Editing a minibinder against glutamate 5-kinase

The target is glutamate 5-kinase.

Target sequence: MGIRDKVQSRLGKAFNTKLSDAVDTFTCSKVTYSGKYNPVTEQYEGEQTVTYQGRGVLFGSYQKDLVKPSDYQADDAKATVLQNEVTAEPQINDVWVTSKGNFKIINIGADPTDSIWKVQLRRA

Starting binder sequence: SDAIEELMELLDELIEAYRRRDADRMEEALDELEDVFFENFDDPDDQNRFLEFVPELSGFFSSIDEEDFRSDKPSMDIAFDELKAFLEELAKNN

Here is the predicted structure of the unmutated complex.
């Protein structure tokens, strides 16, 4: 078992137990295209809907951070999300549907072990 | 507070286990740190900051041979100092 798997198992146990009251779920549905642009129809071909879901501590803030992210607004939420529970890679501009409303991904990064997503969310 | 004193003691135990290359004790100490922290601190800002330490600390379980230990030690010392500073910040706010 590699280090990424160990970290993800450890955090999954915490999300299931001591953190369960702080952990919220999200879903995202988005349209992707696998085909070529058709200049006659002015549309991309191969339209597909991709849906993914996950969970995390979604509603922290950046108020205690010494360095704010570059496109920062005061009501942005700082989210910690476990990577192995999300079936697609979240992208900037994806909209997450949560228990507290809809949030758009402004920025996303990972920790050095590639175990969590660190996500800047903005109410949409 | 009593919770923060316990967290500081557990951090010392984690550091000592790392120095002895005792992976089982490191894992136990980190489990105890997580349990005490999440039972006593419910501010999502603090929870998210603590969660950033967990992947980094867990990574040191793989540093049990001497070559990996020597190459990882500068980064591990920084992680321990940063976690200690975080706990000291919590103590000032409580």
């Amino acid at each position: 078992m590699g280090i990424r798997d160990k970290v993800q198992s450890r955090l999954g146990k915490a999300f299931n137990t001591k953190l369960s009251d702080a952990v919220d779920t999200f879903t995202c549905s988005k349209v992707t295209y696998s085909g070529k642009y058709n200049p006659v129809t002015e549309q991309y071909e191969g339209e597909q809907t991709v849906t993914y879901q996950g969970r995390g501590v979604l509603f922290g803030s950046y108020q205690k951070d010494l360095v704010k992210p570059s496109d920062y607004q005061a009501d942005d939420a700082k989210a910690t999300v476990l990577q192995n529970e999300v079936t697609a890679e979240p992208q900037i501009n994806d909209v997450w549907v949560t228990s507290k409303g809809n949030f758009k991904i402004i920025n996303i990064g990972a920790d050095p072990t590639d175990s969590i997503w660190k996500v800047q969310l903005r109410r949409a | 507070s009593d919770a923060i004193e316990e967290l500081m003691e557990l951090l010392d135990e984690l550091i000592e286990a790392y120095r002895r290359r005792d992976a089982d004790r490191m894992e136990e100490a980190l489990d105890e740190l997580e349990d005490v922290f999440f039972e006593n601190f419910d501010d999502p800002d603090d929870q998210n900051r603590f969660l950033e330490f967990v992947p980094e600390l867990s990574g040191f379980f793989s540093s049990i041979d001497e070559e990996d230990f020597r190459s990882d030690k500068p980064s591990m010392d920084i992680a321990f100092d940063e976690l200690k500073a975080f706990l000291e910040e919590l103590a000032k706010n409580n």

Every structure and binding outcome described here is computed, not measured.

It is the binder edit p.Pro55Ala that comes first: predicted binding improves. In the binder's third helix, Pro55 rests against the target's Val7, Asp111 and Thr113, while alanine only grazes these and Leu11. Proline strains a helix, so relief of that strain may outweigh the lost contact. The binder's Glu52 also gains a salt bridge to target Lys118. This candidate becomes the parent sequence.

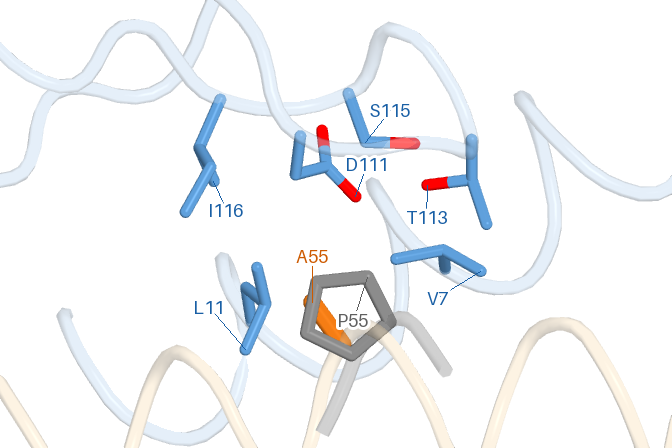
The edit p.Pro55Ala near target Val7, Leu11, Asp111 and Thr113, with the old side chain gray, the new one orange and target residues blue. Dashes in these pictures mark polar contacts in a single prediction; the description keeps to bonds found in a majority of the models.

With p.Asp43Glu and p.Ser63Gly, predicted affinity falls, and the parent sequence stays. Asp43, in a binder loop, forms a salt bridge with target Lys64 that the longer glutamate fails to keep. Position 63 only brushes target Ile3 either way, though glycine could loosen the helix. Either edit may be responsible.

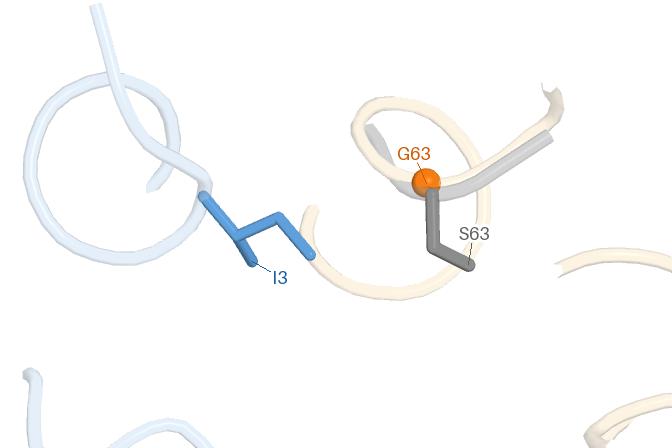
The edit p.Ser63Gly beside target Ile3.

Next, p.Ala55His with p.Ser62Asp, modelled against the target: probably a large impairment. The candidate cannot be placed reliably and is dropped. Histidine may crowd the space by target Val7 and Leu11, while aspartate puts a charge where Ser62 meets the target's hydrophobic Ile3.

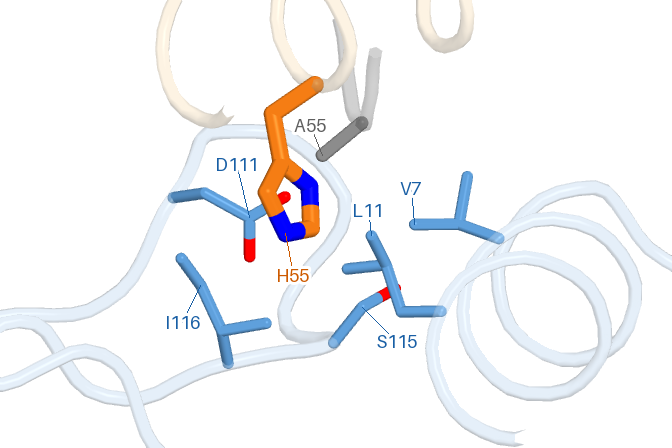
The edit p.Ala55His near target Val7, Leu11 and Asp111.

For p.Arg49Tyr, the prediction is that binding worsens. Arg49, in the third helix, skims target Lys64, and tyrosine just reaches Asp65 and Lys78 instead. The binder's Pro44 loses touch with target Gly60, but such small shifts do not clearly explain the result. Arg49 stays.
········
PROBLEM REQUIREMENTS → Find how many lines in the entries above use the word "near". Write the number alone.

SOLUTION → 2